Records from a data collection
.....

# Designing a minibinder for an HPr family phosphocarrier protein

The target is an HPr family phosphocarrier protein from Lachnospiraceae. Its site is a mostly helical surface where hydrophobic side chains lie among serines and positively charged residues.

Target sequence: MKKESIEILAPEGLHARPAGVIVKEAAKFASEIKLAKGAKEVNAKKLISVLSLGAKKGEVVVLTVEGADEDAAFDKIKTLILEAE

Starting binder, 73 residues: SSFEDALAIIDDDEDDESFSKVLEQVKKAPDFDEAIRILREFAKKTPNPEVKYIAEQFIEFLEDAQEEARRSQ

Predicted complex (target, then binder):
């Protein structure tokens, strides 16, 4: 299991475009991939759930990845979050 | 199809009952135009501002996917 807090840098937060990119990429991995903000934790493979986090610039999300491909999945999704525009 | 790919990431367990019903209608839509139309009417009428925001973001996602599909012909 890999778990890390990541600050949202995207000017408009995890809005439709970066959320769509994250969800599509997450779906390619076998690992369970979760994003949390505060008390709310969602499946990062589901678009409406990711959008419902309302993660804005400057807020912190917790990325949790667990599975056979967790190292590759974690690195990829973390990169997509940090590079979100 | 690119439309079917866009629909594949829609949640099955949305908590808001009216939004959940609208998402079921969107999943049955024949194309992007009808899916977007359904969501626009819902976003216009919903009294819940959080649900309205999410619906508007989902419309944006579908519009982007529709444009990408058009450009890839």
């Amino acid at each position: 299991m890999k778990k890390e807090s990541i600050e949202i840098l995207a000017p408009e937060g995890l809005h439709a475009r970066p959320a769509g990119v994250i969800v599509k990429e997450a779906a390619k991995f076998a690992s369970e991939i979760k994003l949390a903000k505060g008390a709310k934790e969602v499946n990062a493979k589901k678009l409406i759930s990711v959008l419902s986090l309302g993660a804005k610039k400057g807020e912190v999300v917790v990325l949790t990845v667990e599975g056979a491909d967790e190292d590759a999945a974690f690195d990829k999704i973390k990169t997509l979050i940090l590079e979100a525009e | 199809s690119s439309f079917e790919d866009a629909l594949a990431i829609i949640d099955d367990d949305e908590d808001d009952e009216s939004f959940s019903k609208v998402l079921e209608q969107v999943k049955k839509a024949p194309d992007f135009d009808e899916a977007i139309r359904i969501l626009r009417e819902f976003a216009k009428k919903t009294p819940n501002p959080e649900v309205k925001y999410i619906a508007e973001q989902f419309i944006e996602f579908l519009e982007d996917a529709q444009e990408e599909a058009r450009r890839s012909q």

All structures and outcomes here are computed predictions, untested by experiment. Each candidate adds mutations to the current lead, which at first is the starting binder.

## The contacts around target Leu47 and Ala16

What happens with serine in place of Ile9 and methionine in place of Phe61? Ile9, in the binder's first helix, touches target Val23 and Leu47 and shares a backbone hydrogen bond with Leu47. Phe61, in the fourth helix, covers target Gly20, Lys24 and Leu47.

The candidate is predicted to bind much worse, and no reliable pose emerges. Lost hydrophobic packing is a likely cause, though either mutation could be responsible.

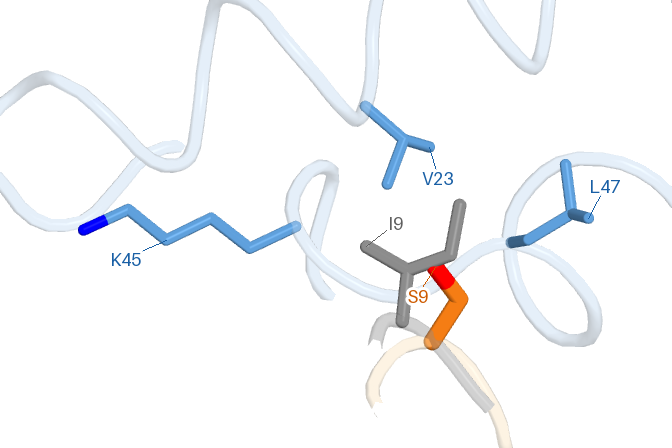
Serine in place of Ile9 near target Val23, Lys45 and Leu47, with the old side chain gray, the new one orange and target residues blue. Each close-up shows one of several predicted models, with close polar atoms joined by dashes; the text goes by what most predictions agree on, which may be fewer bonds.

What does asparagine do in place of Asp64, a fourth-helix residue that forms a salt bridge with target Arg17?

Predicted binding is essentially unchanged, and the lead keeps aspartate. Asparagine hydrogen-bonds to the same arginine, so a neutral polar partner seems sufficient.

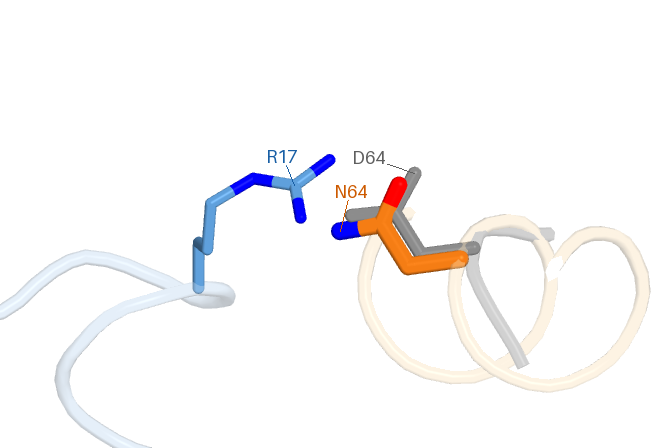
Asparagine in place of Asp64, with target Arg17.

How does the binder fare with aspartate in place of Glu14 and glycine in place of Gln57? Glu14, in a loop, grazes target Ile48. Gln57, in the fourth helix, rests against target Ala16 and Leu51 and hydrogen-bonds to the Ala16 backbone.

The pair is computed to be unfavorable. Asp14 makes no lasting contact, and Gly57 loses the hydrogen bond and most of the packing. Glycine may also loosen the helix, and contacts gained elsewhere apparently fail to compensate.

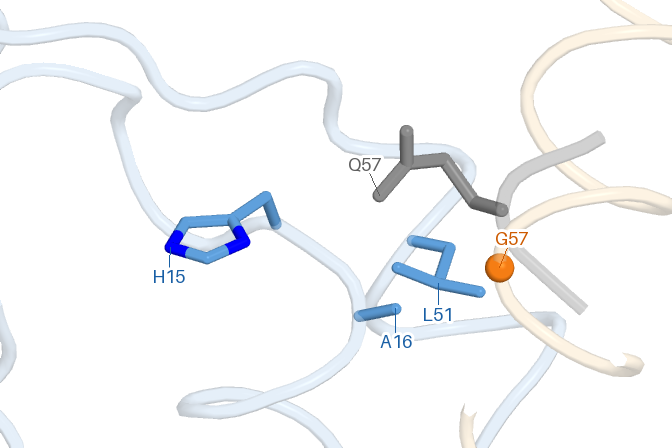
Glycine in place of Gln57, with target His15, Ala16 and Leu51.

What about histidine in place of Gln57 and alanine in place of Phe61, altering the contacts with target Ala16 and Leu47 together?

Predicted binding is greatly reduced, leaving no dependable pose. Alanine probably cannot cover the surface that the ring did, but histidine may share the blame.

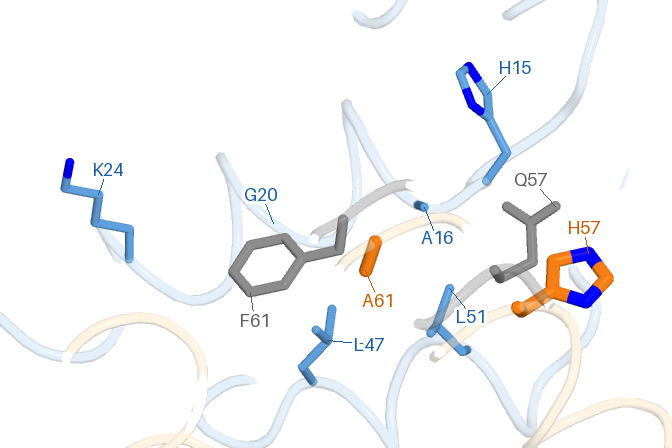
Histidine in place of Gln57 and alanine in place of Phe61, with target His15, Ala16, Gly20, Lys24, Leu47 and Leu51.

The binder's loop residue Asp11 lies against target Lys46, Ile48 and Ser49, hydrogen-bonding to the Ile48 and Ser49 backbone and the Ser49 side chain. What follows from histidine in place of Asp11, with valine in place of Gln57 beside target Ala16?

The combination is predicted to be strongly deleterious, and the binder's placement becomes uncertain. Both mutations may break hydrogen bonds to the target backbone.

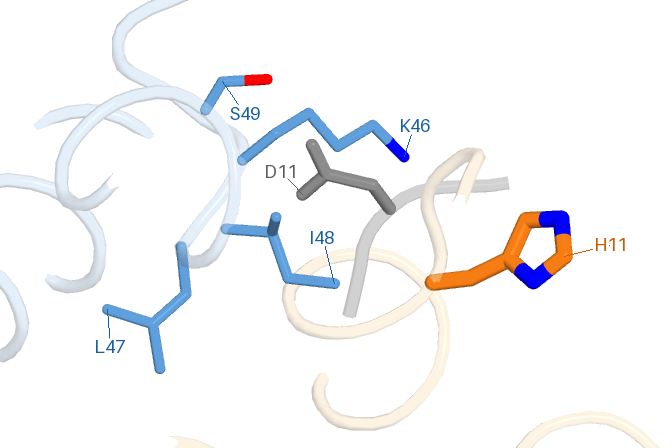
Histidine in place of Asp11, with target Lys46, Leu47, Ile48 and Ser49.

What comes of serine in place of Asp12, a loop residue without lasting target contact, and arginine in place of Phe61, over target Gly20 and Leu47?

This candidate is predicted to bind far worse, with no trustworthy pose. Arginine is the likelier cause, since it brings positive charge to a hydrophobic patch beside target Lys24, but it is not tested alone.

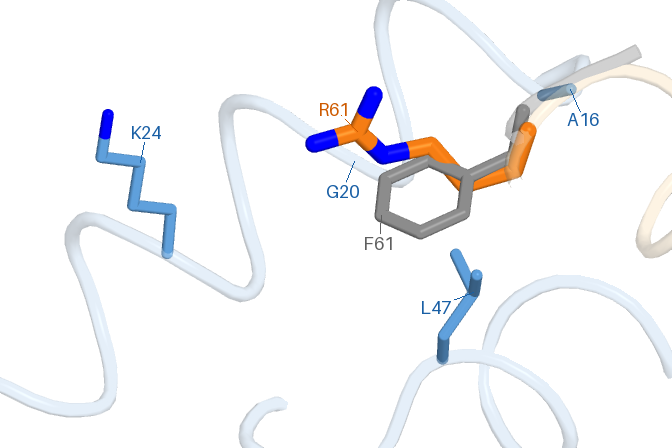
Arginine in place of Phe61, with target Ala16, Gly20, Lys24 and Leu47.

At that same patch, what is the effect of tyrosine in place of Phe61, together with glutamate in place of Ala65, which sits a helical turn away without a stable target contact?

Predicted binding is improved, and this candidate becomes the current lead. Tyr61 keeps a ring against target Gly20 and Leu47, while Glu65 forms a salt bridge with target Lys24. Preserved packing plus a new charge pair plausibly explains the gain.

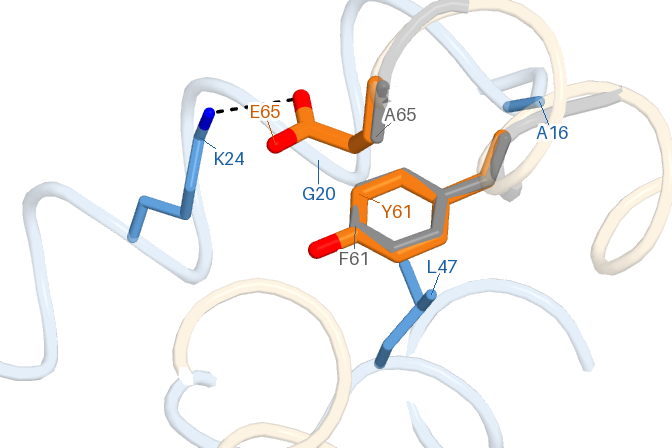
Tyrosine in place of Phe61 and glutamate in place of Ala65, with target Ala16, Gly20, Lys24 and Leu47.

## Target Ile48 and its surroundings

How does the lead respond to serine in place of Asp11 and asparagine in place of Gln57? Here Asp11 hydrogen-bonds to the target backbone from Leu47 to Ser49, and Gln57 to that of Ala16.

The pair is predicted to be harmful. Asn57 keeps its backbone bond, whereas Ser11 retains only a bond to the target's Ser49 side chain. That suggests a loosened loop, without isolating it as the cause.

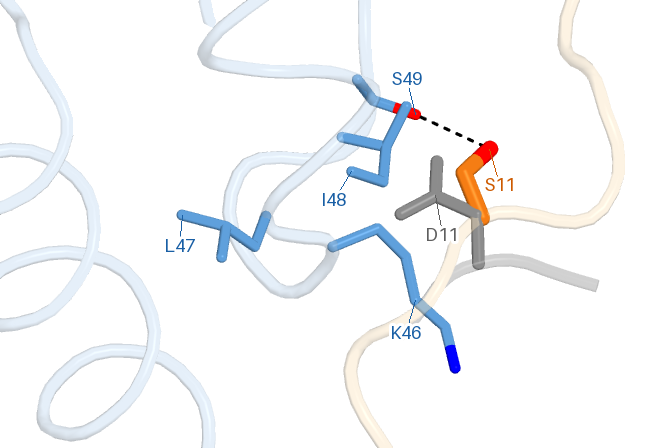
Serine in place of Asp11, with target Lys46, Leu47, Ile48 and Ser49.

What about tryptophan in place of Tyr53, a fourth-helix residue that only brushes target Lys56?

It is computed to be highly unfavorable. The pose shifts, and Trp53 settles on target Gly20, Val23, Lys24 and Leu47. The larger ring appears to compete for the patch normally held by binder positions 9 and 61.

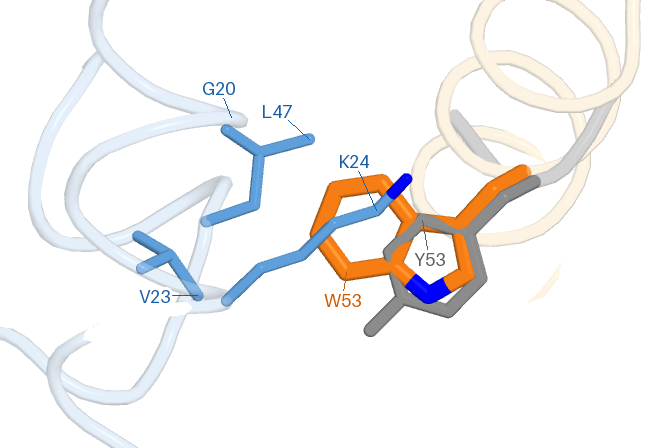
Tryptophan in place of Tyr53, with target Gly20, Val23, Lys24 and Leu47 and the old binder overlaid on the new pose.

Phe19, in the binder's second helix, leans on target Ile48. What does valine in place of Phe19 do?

.....

_What the task asks_: Every line between the one containing "Histidine in place of Asp11, with target" and the last line of the data above, both included, should be copied exactly, but not the pictures.

_The completed task_:
Histidine in place of Asp11, with target Lys46, Leu47, Ile48 and Ser49.

What comes of serine in place of Asp12, a loop residue without lasting target contact, and arginine in place of Phe61, over target Gly20 and Leu47?

This candidate is predicted to bind far worse, with no trustworthy pose. Arginine is the likelier cause, since it brings positive charge to a hydrophobic patch beside target Lys24, but it is not tested alone.

Arginine in place of Phe61, with target Ala16, Gly20, Lys24 and Leu47.

At that same patch, what is the effect of tyrosine in place of Phe61, together with glutamate in place of Ala65, which sits a helical turn away without a stable target contact?

Predicted binding is improved, and this candidate becomes the current lead. Tyr61 keeps a ring against target Gly20 and Leu47, while Glu65 forms a salt bridge with target Lys24. Preserved packing plus a new charge pair plausibly explains the gain.

Tyrosine in place of Phe61 and glutamate in place of Ala65, with target Ala16, Gly20, Lys24 and Leu47.

## Target Ile48 and its surroundings

How does the lead respond to serine in place of Asp11 and asparagine in place of Gln57? Here Asp11 hydrogen-bonds to the target backbone from Leu47 to Ser49, and Gln57 to that of Ala16.

The pair is predicted to be harmful. Asn57 keeps its backbone bond, whereas Ser11 retains only a bond to the target's Ser49 side chain. That suggests a loosened loop, without isolating it as the cause.

Serine in place of Asp11, with target Lys46, Leu47, Ile48 and Ser49.

What about tryptophan in place of Tyr53, a fourth-helix residue that only brushes target Lys56?

It is computed to be highly unfavorable. The pose shifts, and Trp53 settles on target Gly20, Val23, Lys24 and Leu47. The larger ring appears to compete for the patch normally held by binder positions 9 and 61.

Tryptophan in place of Tyr53, with target Gly20, Val23, Lys24 and Leu47 and the old binder overlaid on the new pose.

Phe19, in the binder's second helix, leans on target Ile48. What does valine in place of Phe19 do?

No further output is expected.